◆ WHAT IS NEEDED ◆
Below are the records; work out how many lines among them contain "model", and write nothing besides that number.

[Opening SUPPLIED MATERIAL section]

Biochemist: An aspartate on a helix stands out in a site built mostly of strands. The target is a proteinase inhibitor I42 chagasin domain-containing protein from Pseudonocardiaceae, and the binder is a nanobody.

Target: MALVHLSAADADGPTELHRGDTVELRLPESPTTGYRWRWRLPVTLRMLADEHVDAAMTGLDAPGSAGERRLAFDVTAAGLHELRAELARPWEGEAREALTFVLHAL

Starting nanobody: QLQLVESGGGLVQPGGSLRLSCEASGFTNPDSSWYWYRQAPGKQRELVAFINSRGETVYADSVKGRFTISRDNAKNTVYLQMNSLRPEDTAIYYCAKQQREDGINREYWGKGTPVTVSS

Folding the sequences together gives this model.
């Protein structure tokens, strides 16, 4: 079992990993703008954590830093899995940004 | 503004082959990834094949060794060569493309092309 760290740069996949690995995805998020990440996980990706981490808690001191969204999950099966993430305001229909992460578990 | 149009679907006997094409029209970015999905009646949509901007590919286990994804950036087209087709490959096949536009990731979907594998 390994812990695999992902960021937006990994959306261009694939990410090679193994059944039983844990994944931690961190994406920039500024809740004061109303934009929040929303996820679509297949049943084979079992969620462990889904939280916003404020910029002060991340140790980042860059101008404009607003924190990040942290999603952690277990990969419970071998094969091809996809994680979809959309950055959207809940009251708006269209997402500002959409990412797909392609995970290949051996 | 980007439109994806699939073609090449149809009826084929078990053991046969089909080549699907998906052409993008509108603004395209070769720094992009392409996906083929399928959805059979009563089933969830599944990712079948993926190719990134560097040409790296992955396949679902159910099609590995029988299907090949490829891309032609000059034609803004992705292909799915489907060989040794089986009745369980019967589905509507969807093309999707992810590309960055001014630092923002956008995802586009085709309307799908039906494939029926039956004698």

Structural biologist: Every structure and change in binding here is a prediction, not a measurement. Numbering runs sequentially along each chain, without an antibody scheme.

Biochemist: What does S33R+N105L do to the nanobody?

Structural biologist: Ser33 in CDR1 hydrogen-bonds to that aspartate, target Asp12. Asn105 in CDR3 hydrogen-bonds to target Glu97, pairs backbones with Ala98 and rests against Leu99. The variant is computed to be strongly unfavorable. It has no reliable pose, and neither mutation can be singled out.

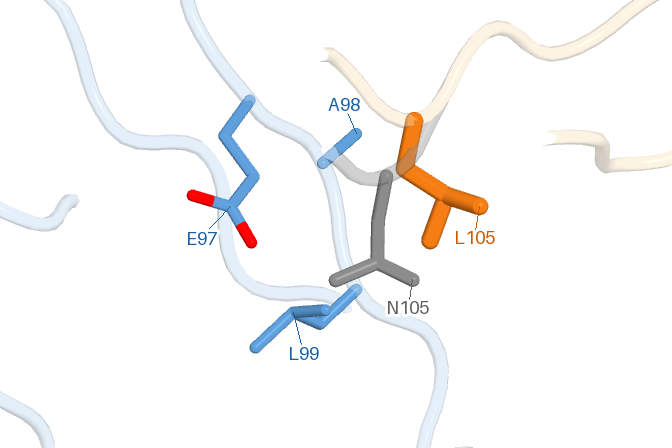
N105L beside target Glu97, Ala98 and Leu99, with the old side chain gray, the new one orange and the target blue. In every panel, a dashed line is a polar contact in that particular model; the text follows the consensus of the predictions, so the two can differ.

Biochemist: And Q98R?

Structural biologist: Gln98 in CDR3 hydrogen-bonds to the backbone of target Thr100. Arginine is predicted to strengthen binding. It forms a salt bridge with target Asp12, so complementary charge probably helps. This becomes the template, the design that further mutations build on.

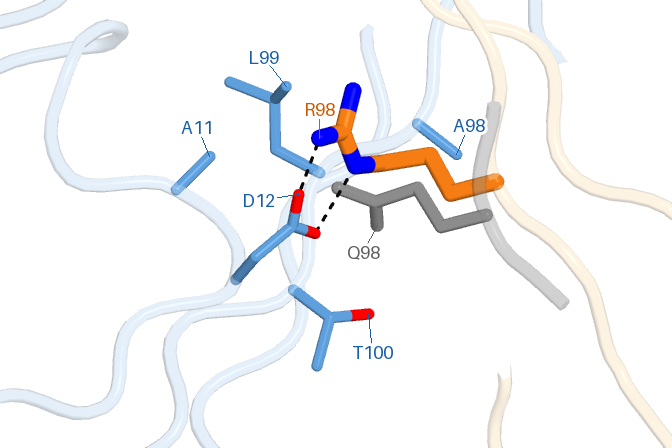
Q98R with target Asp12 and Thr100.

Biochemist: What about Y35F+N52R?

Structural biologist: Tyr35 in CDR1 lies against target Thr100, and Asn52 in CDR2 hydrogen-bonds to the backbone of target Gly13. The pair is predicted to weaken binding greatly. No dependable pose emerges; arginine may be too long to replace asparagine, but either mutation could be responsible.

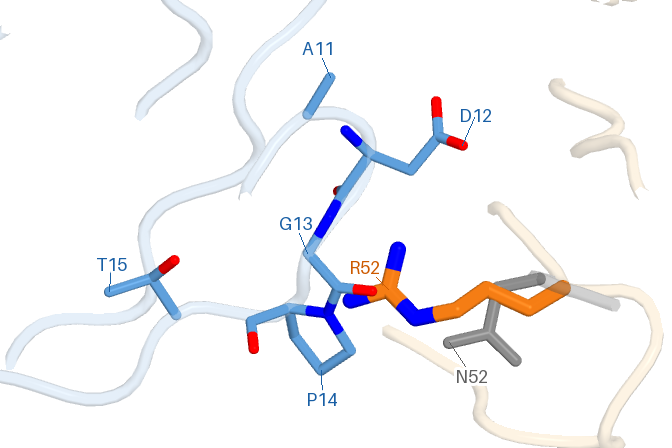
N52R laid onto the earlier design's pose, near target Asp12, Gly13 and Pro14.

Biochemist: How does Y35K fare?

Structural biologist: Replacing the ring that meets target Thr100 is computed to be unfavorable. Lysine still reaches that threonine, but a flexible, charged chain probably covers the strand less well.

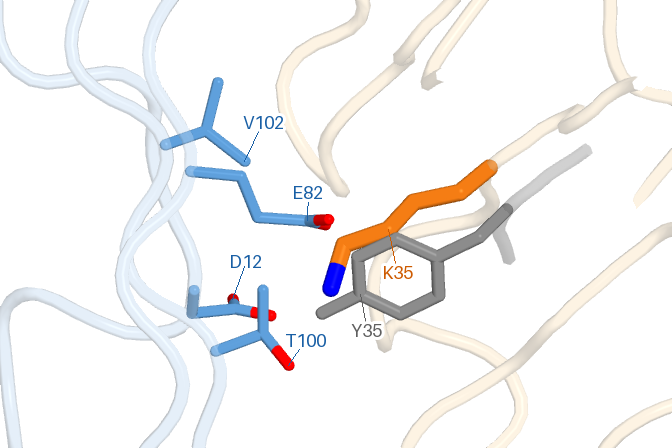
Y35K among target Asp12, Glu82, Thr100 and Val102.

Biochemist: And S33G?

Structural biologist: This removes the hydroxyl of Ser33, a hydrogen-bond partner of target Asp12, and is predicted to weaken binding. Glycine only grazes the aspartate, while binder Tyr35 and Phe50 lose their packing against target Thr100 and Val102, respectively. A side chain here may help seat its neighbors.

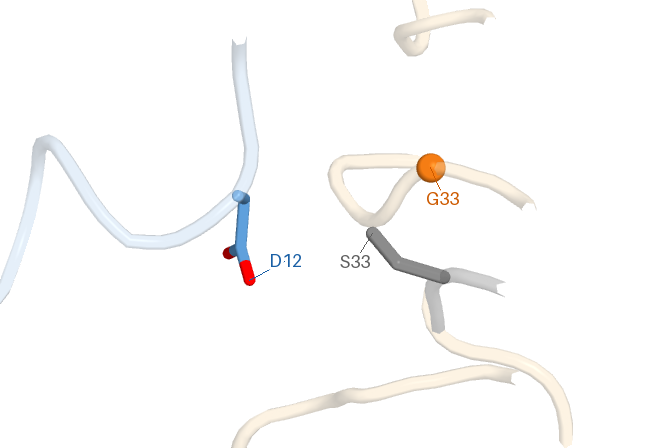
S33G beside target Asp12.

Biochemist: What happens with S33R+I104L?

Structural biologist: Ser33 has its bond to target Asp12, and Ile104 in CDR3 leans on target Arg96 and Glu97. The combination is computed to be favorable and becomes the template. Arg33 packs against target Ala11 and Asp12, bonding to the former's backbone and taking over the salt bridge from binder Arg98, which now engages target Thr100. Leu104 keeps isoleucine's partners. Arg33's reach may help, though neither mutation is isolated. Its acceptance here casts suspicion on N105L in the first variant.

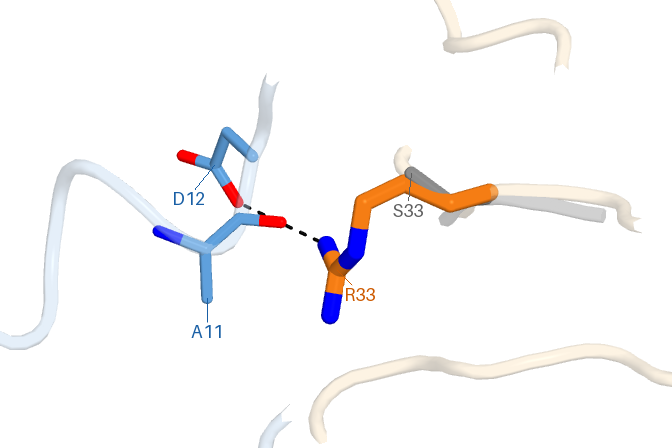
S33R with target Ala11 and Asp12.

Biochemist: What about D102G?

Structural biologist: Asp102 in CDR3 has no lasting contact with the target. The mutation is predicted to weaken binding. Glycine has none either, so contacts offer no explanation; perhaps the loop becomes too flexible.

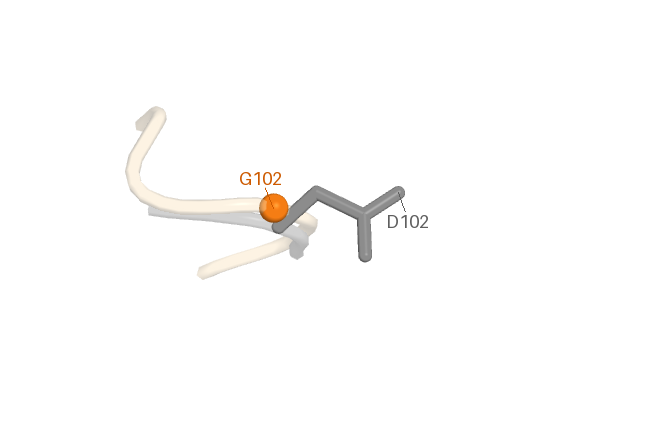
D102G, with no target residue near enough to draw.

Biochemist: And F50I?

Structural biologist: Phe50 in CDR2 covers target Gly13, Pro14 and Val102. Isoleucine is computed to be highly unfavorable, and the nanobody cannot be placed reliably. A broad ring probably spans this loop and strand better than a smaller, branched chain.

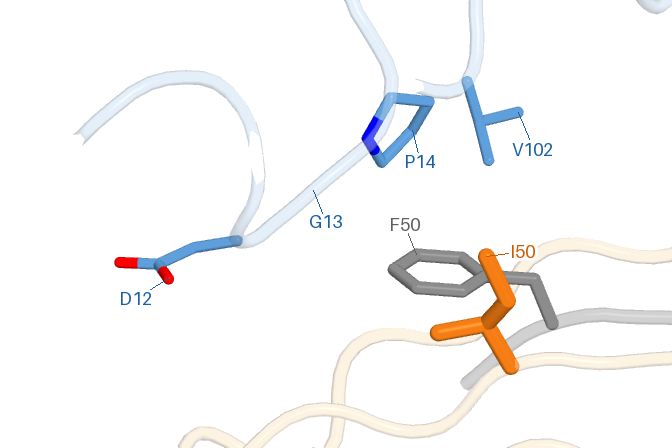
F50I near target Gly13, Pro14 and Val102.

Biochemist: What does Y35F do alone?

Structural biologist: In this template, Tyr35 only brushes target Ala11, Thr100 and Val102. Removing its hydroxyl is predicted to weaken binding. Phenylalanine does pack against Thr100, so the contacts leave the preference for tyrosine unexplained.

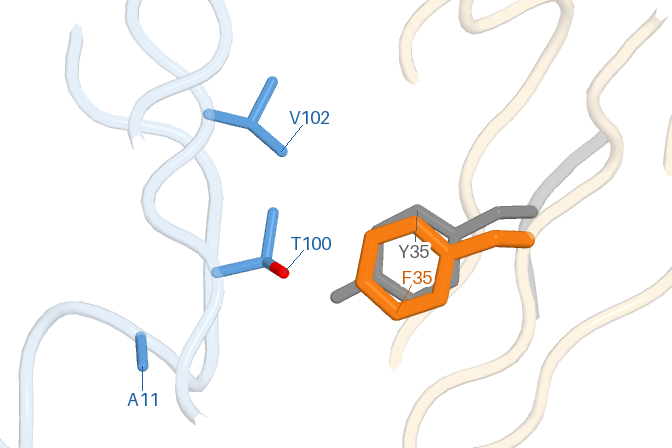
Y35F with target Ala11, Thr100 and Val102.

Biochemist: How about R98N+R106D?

[Closing SUPPLIED MATERIAL section]

◆ OUTPUT FOR THIS TASK ◆
2